• [WHAT IS NEEDED]:
In the data below, find the line that contains "Serine was tried" and the line that contains "Glutamine went in". Copy both, plus every line between them, exactly.

(Records from a data source)
=== Section Start ===
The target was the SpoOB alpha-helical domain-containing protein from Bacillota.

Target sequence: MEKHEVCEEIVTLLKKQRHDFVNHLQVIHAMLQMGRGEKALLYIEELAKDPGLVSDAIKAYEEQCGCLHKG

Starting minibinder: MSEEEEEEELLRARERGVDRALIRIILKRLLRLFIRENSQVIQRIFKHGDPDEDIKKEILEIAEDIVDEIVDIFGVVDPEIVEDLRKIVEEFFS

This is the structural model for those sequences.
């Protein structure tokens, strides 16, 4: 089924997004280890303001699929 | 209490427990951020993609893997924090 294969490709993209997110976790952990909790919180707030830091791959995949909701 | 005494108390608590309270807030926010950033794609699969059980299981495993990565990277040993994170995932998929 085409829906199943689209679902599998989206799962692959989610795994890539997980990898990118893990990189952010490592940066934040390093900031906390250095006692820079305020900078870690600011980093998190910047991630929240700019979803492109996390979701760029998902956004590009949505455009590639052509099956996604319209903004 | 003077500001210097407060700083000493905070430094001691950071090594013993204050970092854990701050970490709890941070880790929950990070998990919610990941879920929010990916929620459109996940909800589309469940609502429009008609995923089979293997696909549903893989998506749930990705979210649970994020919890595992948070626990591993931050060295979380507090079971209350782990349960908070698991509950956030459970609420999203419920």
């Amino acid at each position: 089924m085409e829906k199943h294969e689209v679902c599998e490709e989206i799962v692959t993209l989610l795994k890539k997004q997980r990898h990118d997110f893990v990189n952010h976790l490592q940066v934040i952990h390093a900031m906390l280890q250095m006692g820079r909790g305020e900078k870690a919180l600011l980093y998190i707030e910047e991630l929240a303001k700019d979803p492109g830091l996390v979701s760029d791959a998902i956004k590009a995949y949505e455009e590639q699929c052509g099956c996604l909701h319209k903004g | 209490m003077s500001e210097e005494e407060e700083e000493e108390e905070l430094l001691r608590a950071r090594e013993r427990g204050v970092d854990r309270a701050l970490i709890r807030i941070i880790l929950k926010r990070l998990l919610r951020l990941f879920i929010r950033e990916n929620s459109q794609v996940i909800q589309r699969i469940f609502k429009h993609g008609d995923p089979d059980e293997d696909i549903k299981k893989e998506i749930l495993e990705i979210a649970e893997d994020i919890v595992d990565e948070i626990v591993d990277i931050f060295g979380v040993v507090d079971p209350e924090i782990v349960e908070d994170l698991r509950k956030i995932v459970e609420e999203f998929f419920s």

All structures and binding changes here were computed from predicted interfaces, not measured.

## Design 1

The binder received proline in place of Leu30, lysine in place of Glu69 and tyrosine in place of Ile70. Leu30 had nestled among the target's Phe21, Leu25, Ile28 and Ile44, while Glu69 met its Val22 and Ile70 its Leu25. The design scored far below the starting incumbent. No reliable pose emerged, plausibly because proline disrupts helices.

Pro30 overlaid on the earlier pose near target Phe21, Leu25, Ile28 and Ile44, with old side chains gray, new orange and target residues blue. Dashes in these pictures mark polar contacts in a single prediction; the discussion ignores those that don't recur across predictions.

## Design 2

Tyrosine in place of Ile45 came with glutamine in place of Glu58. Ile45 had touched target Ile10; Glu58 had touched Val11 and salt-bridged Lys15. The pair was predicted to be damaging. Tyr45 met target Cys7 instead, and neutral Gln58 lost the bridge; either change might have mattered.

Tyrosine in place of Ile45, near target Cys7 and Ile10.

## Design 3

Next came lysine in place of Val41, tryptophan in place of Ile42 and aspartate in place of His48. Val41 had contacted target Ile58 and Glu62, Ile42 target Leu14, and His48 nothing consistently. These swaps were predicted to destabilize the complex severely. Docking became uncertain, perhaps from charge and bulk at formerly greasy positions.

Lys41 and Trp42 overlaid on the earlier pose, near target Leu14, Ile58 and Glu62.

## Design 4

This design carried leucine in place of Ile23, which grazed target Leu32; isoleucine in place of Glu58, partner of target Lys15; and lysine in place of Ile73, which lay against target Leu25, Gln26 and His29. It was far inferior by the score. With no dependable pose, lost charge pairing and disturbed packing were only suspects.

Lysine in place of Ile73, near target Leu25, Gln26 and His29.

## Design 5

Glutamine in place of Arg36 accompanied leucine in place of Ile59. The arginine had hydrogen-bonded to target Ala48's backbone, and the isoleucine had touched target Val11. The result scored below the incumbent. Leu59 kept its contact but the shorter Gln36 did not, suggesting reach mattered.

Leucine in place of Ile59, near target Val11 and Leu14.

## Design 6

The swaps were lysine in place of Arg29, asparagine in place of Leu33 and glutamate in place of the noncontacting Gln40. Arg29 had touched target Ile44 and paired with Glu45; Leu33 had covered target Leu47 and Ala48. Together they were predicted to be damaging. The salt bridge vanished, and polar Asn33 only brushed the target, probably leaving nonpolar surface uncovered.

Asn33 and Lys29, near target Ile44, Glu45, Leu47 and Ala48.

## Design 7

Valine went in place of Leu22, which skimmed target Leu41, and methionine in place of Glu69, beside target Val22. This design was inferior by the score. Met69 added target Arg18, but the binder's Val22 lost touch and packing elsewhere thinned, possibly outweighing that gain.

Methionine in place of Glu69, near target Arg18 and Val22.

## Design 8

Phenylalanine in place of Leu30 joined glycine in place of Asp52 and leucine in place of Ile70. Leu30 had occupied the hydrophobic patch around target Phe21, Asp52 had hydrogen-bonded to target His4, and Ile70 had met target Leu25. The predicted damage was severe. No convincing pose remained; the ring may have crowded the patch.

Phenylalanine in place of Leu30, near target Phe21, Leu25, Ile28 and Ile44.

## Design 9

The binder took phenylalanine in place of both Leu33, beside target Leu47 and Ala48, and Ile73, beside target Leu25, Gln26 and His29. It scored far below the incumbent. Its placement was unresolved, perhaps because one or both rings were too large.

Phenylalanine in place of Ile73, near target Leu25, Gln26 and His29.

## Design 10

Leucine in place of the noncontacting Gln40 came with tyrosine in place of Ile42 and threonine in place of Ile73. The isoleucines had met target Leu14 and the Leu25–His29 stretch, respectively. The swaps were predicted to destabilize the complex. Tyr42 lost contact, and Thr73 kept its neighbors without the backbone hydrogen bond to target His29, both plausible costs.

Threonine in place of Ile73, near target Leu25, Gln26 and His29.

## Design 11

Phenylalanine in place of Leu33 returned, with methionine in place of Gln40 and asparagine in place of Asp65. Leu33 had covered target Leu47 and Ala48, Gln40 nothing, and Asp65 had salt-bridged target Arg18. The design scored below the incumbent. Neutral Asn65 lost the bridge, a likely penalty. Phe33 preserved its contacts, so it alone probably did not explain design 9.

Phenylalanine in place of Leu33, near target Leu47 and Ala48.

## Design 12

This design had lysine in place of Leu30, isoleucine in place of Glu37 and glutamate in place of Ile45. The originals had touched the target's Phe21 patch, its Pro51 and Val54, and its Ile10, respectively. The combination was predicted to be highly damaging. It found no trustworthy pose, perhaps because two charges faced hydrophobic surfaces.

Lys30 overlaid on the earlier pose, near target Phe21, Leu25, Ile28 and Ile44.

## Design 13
=== Section End ===
=== Section Start ===
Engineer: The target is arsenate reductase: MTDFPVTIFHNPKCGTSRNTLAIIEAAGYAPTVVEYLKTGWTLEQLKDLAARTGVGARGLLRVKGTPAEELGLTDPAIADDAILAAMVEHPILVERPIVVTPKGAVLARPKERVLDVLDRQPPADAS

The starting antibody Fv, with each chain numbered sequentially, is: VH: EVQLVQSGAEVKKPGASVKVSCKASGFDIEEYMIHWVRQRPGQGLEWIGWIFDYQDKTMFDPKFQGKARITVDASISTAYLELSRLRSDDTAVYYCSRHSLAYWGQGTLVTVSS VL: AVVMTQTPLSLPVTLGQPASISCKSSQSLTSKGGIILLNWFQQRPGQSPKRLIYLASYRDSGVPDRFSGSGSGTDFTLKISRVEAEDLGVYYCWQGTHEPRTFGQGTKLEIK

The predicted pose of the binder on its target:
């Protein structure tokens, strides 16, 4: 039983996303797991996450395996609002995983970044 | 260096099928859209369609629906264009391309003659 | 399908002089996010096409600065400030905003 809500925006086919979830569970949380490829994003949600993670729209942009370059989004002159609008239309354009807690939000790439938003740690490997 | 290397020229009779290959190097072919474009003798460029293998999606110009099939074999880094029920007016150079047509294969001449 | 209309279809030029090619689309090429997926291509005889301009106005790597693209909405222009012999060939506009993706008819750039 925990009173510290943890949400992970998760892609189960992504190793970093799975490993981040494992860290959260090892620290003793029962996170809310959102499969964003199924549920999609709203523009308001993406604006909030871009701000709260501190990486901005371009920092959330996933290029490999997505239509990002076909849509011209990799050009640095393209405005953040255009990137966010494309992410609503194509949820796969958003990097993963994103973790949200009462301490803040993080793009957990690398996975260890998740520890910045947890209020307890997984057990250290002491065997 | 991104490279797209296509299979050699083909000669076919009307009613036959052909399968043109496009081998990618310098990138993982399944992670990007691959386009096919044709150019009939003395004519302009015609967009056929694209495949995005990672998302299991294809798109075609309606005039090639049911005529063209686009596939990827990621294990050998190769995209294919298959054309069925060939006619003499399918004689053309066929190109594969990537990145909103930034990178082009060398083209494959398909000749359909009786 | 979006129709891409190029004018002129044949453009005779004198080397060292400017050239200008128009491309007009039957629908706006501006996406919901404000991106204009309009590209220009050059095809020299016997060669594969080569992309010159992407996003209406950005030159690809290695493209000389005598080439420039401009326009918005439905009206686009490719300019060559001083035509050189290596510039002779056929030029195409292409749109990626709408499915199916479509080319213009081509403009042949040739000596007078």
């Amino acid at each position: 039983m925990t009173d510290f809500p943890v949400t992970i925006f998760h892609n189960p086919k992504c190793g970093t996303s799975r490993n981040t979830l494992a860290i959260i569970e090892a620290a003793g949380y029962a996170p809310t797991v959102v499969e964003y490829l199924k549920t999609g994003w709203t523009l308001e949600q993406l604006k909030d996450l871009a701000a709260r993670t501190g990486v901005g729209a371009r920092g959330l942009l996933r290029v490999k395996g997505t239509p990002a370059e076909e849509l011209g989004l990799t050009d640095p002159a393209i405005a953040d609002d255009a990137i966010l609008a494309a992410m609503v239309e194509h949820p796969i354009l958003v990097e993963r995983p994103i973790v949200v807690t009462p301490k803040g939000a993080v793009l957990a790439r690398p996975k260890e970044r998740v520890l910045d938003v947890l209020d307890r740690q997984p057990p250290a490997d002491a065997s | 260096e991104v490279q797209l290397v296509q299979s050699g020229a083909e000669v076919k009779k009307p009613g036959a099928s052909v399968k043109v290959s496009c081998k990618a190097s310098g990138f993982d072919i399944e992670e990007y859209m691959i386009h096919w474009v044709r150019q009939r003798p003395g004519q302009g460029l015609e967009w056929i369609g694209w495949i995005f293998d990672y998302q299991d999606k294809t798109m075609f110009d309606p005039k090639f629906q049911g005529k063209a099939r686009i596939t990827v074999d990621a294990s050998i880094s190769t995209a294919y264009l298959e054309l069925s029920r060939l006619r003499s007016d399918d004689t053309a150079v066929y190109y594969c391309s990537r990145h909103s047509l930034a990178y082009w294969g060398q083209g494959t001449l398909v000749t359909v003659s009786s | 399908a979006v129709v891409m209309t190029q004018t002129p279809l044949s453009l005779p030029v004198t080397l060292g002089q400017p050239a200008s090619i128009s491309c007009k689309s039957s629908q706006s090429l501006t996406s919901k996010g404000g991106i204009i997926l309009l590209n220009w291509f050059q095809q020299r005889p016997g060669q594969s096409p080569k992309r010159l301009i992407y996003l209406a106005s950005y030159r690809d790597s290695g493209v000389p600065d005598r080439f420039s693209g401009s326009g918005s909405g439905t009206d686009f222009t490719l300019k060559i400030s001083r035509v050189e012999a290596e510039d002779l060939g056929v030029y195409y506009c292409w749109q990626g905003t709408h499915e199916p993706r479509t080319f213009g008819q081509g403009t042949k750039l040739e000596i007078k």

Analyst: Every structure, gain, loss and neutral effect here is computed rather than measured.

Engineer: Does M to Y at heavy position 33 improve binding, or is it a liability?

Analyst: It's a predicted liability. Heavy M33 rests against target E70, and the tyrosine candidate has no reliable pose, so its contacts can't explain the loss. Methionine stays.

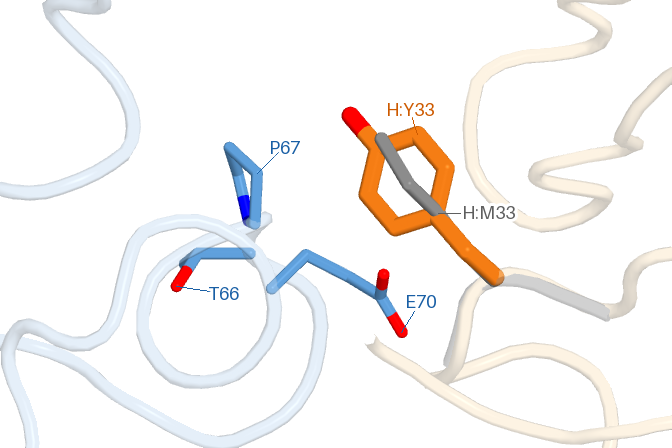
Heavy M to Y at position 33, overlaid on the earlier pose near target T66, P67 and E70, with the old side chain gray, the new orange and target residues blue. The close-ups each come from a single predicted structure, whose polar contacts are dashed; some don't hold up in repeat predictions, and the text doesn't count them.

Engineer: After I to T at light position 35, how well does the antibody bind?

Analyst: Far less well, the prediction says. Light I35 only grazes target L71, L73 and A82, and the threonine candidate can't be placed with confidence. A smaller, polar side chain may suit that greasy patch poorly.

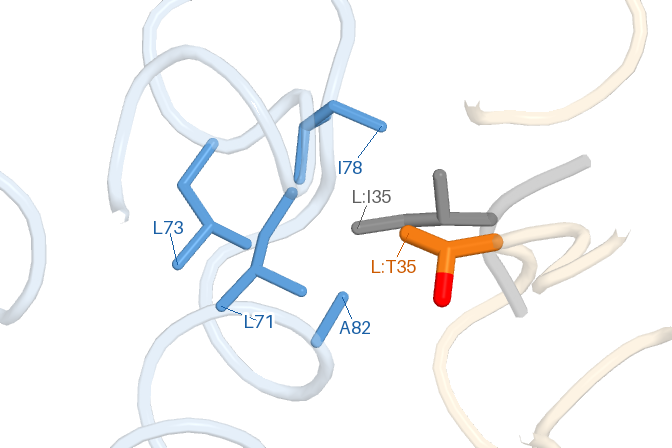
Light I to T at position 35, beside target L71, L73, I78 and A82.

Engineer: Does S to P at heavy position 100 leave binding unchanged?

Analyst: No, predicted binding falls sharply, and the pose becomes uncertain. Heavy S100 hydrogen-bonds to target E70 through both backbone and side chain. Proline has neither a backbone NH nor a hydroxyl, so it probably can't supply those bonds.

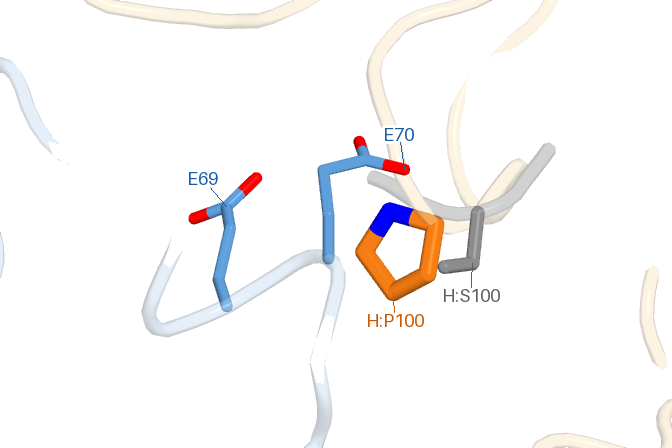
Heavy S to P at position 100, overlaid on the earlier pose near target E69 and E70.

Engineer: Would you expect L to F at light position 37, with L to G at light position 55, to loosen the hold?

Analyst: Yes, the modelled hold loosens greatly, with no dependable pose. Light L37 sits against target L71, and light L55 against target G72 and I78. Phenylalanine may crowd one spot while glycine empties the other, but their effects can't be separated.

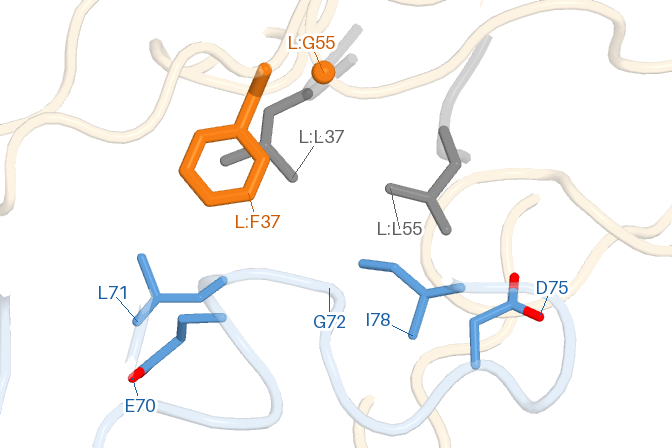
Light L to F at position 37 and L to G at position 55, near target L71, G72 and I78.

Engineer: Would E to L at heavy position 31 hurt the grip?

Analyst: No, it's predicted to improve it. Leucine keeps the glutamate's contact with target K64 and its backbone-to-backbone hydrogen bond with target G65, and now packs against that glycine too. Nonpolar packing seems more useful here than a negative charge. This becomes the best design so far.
=== Section End ===
=== Section Start ===
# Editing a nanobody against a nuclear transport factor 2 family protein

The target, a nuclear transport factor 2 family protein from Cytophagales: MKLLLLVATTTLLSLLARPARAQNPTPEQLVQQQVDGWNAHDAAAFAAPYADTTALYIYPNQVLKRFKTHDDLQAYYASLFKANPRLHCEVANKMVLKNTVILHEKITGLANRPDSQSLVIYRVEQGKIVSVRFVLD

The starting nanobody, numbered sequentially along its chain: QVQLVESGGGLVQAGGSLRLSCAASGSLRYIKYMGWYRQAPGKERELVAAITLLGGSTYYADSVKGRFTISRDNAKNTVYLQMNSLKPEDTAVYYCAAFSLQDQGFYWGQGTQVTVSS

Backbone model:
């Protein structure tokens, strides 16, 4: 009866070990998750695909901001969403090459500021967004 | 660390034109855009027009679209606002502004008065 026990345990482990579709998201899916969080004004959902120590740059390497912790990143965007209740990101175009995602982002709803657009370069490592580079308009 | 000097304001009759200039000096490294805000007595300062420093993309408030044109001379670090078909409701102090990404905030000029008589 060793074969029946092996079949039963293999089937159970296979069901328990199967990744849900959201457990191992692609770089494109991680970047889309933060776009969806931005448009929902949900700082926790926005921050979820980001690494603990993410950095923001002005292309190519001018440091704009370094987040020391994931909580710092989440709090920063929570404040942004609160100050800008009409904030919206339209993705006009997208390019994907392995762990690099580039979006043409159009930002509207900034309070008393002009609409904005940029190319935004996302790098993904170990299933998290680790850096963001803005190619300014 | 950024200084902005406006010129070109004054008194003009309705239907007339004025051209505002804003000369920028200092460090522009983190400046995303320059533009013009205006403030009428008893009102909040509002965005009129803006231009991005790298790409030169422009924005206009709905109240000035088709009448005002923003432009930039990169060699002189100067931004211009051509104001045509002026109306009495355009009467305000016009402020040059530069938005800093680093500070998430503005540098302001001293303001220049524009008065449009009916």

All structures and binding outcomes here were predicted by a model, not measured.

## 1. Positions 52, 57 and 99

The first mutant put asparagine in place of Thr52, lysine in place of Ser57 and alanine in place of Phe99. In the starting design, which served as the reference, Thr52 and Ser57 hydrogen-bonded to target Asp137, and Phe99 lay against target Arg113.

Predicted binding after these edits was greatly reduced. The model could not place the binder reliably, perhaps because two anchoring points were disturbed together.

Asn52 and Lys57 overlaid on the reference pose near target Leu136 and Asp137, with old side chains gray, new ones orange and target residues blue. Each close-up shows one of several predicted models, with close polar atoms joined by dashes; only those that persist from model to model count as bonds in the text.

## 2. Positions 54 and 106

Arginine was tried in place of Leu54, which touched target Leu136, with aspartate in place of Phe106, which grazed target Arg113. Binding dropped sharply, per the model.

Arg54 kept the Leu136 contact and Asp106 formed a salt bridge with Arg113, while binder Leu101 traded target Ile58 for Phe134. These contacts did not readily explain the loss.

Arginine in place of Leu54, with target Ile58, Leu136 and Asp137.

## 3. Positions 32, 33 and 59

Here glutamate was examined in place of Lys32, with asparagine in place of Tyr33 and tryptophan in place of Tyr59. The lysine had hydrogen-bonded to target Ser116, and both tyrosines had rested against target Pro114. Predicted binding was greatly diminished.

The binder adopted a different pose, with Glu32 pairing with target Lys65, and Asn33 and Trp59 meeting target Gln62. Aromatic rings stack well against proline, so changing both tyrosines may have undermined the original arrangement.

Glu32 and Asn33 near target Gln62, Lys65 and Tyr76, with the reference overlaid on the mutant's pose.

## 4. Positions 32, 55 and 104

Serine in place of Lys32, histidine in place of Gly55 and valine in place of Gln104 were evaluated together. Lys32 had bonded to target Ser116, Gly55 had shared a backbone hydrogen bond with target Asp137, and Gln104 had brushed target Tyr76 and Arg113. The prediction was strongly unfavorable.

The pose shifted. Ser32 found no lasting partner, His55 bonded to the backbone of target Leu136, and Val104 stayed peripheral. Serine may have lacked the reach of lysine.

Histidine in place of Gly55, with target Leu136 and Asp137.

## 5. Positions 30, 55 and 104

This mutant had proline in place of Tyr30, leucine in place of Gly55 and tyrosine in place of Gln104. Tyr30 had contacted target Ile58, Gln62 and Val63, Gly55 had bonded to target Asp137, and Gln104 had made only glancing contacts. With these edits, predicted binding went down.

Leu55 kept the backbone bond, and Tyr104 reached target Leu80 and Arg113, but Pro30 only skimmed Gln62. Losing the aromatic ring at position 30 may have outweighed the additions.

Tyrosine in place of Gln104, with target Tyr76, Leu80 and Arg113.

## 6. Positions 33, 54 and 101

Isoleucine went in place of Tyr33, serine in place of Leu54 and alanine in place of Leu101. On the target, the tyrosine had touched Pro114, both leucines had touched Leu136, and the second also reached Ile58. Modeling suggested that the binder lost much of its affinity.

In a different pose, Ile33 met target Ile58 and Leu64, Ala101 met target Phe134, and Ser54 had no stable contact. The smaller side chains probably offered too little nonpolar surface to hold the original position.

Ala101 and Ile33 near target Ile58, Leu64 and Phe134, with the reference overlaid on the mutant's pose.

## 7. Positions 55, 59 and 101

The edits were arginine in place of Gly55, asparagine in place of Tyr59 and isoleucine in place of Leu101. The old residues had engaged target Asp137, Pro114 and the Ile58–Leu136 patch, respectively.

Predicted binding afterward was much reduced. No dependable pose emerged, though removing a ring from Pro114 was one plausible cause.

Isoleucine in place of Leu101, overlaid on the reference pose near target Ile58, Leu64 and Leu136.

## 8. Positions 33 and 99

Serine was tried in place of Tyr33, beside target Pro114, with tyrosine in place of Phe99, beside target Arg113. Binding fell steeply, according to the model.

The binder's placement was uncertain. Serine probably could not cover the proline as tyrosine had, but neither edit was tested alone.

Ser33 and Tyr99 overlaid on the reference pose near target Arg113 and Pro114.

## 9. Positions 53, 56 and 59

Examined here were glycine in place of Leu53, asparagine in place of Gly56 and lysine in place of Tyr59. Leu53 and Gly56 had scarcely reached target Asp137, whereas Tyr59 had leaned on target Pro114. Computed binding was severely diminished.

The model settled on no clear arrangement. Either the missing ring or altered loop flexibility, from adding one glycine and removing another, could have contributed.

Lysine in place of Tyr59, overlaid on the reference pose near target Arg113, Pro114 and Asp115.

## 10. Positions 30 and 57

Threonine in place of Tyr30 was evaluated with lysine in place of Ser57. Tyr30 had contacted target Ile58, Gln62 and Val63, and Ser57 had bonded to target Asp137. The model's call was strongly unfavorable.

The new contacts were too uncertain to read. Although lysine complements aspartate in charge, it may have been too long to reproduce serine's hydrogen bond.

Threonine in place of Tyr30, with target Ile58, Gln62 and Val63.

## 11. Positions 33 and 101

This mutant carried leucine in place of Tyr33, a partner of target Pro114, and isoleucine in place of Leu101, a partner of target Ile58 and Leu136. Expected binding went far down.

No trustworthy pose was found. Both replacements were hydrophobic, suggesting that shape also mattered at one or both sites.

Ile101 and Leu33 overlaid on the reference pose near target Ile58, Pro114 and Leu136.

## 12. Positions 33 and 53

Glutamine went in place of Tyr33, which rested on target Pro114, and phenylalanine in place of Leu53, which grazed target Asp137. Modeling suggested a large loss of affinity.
=== Section End ===
• [SOLVED PROBLEM]:
Serine was tried in place of Tyr33, beside target Pro114, with tyrosine in place of Phe99, beside target Arg113. Binding fell steeply, according to the model.

The binder's placement was uncertain. Serine probably could not cover the proline as tyrosine had, but neither edit was tested alone.

Ser33 and Tyr99 overlaid on the reference pose near target Arg113 and Pro114.

## 9. Positions 53, 56 and 59

Examined here were glycine in place of Leu53, asparagine in place of Gly56 and lysine in place of Tyr59. Leu53 and Gly56 had scarcely reached target Asp137, whereas Tyr59 had leaned on target Pro114. Computed binding was severely diminished.

The model settled on no clear arrangement. Either the missing ring or altered loop flexibility, from adding one glycine and removing another, could have contributed.

Lysine in place of Tyr59, overlaid on the reference pose near target Arg113, Pro114 and Asp115.

## 10. Positions 30 and 57

Threonine in place of Tyr30 was evaluated with lysine in place of Ser57. Tyr30 had contacted target Ile58, Gln62 and Val63, and Ser57 had bonded to target Asp137. The model's call was strongly unfavorable.

The new contacts were too uncertain to read. Although lysine complements aspartate in charge, it may have been too long to reproduce serine's hydrogen bond.

Threonine in place of Tyr30, with target Ile58, Gln62 and Val63.

## 11. Positions 33 and 101

This mutant carried leucine in place of Tyr33, a partner of target Pro114, and isoleucine in place of Leu101, a partner of target Ile58 and Leu136. Expected binding went far down.

No trustworthy pose was found. Both replacements were hydrophobic, suggesting that shape also mattered at one or both sites.

Ile101 and Leu33 overlaid on the reference pose near target Ile58, Pro114 and Leu136.

## 12. Positions 33 and 53

Glutamine went in place of Tyr33, which rested on target Pro114, and phenylalanine in place of Leu53, which grazed target Asp137. Modeling suggested a large loss of affinity.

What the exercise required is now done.